Task goal:
Give the lines again exactly as they appear below, from the line with "## 1. R30S and A54L" to the line with "The backbone of Ser31", both included, and only those lines. Leave every picture out.

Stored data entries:
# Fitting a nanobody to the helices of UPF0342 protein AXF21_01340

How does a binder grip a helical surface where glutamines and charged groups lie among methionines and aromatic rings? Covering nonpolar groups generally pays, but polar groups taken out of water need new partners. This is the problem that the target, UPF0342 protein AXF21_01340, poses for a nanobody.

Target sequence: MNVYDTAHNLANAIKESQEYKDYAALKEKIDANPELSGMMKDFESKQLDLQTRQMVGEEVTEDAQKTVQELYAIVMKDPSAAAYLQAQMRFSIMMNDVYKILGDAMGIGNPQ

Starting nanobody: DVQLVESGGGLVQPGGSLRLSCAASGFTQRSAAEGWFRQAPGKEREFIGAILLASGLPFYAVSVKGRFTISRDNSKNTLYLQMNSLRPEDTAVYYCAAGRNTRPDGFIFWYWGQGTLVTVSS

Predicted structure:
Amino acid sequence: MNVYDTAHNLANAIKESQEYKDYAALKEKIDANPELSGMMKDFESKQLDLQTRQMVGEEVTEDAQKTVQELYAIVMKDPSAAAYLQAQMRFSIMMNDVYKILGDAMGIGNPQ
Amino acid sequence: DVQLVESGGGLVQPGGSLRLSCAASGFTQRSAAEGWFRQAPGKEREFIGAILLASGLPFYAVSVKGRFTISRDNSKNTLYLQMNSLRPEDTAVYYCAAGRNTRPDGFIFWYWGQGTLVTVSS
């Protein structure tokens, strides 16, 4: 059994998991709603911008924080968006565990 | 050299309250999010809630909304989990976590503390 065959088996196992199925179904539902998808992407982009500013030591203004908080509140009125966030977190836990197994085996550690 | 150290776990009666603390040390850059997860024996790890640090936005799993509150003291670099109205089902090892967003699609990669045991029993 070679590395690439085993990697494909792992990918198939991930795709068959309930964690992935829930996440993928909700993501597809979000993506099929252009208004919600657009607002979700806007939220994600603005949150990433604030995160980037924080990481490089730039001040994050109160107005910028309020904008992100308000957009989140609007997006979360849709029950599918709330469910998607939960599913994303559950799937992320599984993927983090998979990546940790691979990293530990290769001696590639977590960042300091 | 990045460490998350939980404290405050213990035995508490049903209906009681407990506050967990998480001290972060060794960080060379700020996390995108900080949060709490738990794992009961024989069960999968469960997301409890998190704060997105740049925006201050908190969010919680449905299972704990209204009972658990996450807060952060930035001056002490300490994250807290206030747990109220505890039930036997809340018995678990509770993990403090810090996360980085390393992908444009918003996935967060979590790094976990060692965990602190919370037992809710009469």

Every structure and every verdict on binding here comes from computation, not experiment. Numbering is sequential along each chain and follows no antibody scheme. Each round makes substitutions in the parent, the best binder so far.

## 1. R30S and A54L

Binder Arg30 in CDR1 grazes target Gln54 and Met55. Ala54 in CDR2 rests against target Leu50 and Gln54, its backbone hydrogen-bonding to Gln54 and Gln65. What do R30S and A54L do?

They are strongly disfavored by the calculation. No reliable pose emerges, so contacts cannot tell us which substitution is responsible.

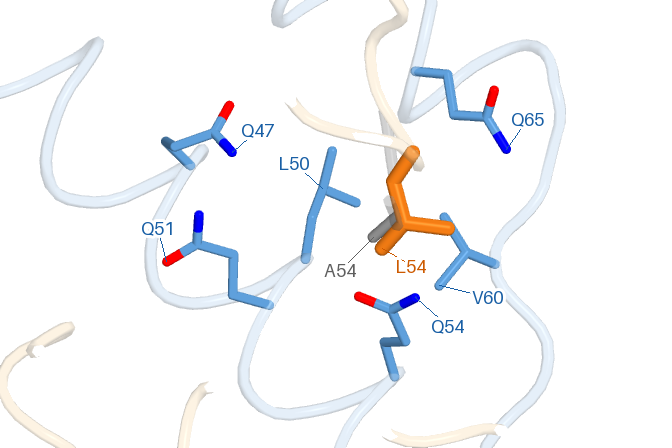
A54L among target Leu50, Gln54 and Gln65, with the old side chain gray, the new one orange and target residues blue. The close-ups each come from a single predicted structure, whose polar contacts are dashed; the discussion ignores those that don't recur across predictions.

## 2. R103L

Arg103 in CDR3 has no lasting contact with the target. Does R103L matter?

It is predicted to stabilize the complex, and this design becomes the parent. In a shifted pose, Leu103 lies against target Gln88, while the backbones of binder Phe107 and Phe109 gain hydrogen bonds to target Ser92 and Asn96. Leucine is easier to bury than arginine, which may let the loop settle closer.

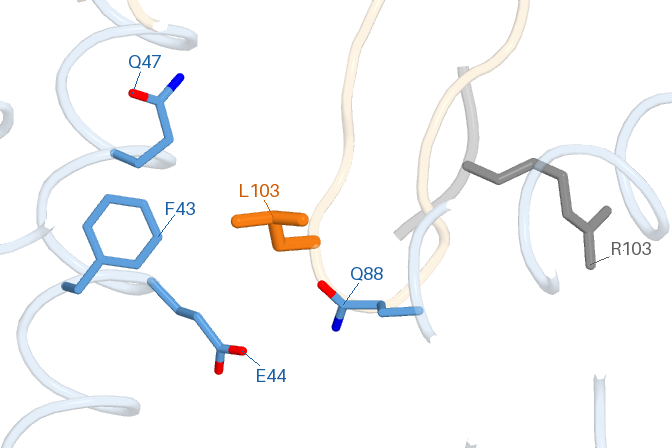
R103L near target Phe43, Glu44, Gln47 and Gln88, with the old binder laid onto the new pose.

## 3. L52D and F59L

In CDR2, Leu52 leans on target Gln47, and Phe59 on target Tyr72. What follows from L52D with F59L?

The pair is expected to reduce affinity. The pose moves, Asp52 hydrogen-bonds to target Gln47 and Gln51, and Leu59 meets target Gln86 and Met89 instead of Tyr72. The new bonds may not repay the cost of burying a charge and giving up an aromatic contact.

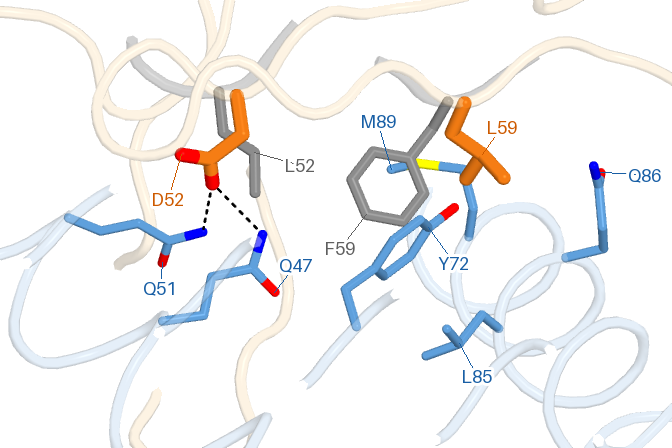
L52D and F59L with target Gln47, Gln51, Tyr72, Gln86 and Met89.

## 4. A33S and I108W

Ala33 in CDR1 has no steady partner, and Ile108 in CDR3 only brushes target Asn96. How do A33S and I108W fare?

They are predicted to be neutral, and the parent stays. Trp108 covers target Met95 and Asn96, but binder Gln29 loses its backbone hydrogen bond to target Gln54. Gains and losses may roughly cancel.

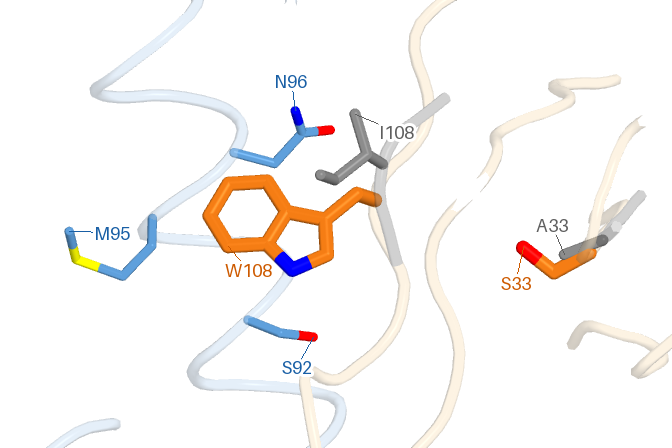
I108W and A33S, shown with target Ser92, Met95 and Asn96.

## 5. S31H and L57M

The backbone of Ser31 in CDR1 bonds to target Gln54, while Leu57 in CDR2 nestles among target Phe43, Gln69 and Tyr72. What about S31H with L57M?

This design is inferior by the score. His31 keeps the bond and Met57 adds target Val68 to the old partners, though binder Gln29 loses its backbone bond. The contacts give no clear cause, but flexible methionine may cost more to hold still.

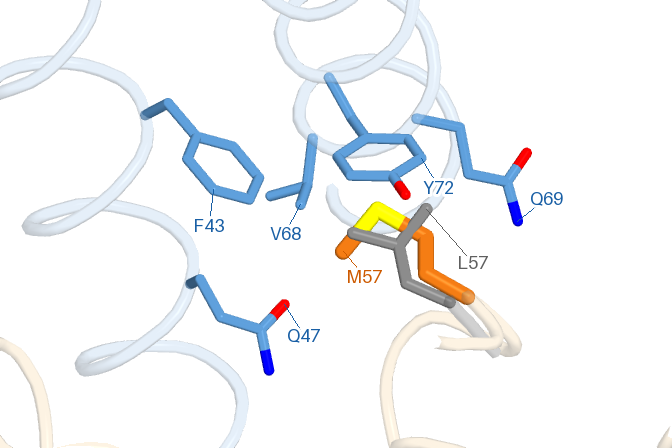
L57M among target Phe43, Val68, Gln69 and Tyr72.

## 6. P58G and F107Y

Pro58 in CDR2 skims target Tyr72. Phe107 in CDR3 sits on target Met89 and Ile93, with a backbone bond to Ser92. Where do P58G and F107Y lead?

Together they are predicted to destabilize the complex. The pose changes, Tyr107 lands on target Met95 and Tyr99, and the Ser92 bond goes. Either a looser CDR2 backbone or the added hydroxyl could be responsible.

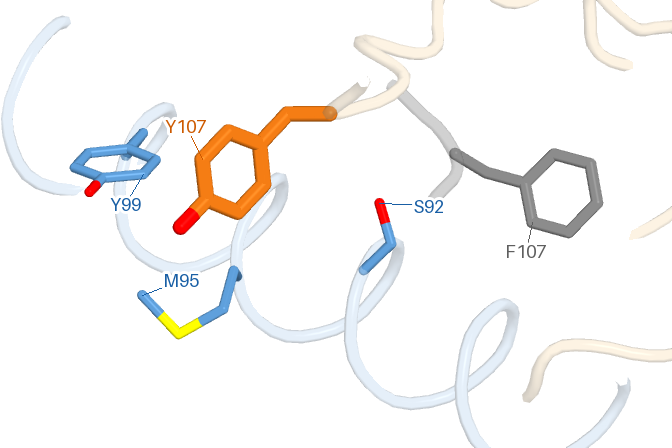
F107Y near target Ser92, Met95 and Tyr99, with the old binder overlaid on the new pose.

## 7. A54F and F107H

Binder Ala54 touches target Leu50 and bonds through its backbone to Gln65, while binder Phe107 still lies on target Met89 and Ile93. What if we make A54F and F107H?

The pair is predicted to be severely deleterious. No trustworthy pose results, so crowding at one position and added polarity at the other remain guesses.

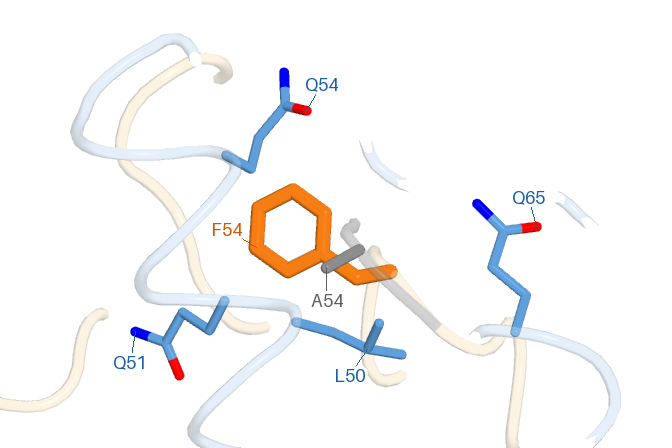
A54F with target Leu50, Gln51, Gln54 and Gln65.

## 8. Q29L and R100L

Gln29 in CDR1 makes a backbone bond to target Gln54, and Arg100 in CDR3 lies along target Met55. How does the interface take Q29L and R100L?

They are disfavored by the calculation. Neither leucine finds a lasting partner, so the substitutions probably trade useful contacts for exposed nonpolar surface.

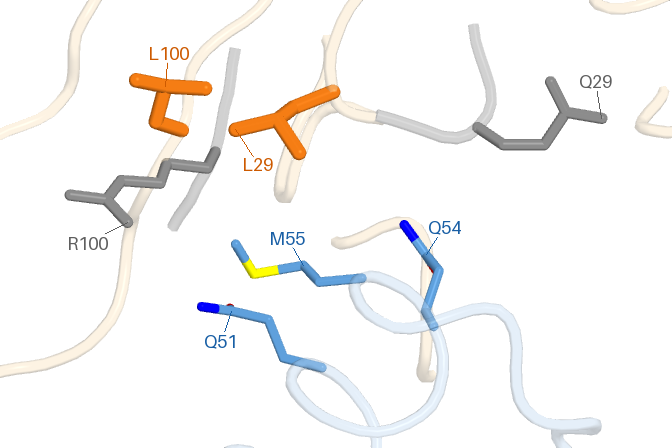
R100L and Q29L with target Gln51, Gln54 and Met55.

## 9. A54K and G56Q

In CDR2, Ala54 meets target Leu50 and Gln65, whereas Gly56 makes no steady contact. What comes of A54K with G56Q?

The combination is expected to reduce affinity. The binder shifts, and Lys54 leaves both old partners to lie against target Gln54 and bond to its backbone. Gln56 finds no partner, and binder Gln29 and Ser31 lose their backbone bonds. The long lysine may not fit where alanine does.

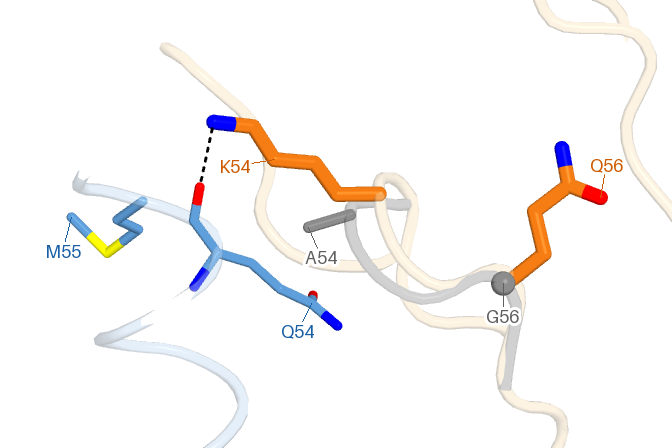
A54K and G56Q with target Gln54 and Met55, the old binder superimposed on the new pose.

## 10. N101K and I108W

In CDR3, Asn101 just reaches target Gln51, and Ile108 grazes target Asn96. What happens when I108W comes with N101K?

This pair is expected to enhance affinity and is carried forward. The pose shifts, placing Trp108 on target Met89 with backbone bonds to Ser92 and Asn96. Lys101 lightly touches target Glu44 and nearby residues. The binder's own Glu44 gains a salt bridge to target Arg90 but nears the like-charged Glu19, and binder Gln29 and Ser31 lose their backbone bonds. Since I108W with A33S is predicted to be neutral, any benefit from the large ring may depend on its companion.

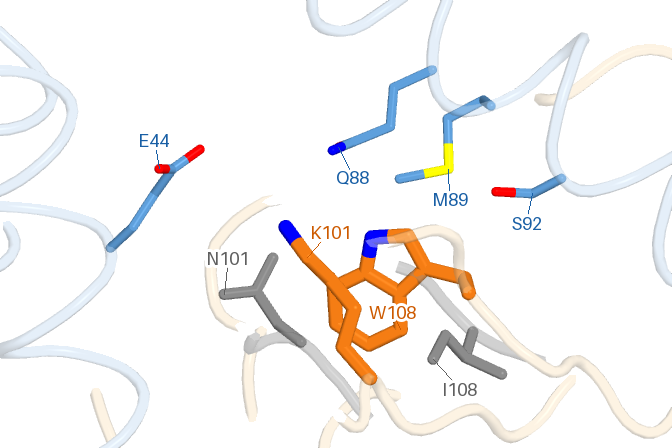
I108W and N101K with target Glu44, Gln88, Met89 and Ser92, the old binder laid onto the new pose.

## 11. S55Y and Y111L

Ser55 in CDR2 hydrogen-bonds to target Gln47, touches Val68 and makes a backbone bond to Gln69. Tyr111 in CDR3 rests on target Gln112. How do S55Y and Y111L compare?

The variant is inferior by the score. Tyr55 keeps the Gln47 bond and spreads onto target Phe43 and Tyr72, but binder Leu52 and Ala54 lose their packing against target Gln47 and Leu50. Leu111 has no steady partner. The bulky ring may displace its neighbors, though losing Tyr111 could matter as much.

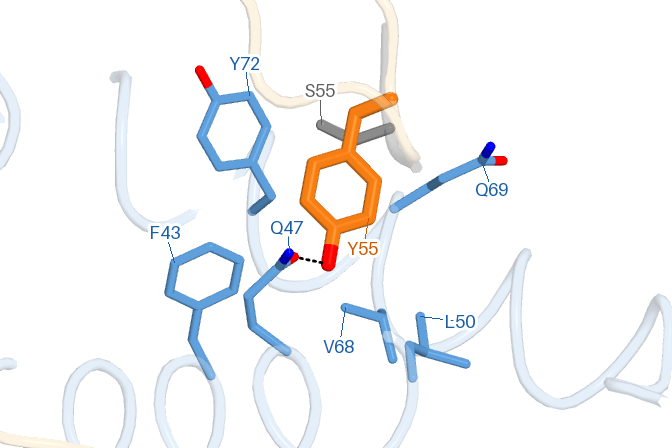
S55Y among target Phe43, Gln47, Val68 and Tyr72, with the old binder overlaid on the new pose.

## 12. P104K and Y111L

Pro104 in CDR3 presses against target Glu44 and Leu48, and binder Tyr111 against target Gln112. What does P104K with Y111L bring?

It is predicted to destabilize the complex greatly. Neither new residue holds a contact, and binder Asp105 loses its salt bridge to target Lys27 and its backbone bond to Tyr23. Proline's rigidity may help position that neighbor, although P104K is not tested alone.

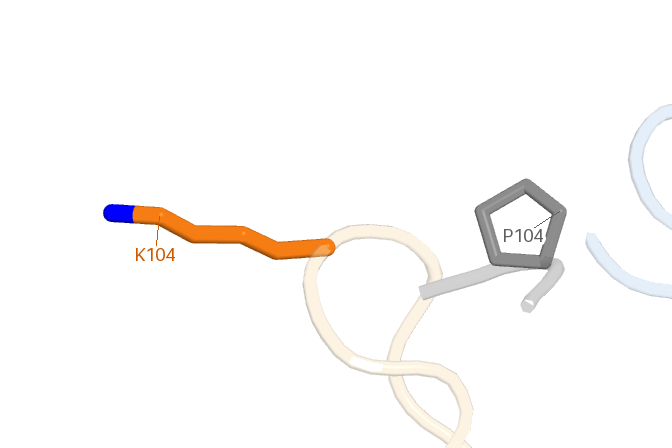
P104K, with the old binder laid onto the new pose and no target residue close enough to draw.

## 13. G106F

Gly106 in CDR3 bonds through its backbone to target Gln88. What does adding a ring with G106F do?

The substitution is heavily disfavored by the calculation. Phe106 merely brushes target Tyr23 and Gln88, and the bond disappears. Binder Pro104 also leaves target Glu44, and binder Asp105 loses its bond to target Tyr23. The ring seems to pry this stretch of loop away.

---

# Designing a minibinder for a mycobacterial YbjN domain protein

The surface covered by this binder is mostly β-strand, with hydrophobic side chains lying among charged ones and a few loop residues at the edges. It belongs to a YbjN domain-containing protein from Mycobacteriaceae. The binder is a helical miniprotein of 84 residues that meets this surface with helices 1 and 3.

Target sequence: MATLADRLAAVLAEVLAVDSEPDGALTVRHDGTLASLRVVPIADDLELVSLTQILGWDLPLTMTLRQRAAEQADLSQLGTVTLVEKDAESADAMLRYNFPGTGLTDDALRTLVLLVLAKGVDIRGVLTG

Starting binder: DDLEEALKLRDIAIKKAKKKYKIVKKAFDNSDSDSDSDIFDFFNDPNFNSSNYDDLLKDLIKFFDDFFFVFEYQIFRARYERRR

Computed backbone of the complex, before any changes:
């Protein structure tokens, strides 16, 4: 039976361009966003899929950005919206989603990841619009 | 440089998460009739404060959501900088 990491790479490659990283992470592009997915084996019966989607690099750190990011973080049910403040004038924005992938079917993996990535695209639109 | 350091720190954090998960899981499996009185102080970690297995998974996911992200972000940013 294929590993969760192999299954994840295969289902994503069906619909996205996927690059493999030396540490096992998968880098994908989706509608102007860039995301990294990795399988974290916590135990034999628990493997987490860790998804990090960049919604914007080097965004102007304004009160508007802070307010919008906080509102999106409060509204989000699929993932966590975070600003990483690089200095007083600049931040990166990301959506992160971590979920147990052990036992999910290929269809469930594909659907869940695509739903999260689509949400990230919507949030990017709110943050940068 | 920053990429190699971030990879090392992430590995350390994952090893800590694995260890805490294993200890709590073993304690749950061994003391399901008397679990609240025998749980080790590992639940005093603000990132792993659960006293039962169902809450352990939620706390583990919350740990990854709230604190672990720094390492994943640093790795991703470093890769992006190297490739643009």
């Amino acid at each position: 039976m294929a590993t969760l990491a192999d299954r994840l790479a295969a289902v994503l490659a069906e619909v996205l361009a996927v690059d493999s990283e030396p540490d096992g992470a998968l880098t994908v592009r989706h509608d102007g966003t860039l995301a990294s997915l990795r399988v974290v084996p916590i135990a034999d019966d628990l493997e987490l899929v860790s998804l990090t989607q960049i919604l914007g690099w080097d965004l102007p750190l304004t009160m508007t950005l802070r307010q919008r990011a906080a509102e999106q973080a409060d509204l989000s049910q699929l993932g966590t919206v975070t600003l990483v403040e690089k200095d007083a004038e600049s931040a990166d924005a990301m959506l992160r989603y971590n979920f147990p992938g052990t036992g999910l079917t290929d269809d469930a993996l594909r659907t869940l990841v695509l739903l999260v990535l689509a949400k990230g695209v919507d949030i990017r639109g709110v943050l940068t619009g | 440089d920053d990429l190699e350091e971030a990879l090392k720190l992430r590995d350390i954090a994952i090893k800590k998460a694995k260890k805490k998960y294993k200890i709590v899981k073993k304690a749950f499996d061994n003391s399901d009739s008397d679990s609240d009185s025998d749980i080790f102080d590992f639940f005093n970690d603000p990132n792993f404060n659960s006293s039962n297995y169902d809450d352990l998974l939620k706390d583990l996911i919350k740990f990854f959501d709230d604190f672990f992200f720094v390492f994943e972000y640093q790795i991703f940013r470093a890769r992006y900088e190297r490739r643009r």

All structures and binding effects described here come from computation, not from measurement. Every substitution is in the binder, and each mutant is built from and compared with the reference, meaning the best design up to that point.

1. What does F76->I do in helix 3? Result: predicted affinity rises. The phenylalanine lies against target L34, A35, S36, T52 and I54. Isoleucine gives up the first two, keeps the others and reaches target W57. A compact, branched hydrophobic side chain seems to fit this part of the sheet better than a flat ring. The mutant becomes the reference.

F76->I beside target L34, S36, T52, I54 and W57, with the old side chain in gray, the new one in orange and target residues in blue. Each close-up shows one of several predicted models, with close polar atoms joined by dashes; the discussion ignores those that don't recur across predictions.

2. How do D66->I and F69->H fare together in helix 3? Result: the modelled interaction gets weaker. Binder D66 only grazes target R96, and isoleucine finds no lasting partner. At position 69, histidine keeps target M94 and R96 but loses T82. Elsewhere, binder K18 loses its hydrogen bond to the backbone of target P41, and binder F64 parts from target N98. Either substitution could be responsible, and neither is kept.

Exercise result:
## 1. R30S and A54L

Binder Arg30 in CDR1 grazes target Gln54 and Met55. Ala54 in CDR2 rests against target Leu50 and Gln54, its backbone hydrogen-bonding to Gln54 and Gln65. What do R30S and A54L do?

They are strongly disfavored by the calculation. No reliable pose emerges, so contacts cannot tell us which substitution is responsible.

A54L among target Leu50, Gln54 and Gln65, with the old side chain gray, the new one orange and target residues blue. The close-ups each come from a single predicted structure, whose polar contacts are dashed; the discussion ignores those that don't recur across predictions.

## 2. R103L

Arg103 in CDR3 has no lasting contact with the target. Does R103L matter?

It is predicted to stabilize the complex, and this design becomes the parent. In a shifted pose, Leu103 lies against target Gln88, while the backbones of binder Phe107 and Phe109 gain hydrogen bonds to target Ser92 and Asn96. Leucine is easier to bury than arginine, which may let the loop settle closer.

R103L near target Phe43, Glu44, Gln47 and Gln88, with the old binder laid onto the new pose.

## 3. L52D and F59L

In CDR2, Leu52 leans on target Gln47, and Phe59 on target Tyr72. What follows from L52D with F59L?

The pair is expected to reduce affinity. The pose moves, Asp52 hydrogen-bonds to target Gln47 and Gln51, and Leu59 meets target Gln86 and Met89 instead of Tyr72. The new bonds may not repay the cost of burying a charge and giving up an aromatic contact.

L52D and F59L with target Gln47, Gln51, Tyr72, Gln86 and Met89.

## 4. A33S and I108W

Ala33 in CDR1 has no steady partner, and Ile108 in CDR3 only brushes target Asn96. How do A33S and I108W fare?

They are predicted to be neutral, and the parent stays. Trp108 covers target Met95 and Asn96, but binder Gln29 loses its backbone hydrogen bond to target Gln54. Gains and losses may roughly cancel.

I108W and A33S, shown with target Ser92, Met95 and Asn96.

## 5. S31H and L57M

The backbone of Ser31 in CDR1 bonds to target Gln54, while Leu57 in CDR2 nestles among target Phe43, Gln69 and Tyr72. What about S31H with L57M?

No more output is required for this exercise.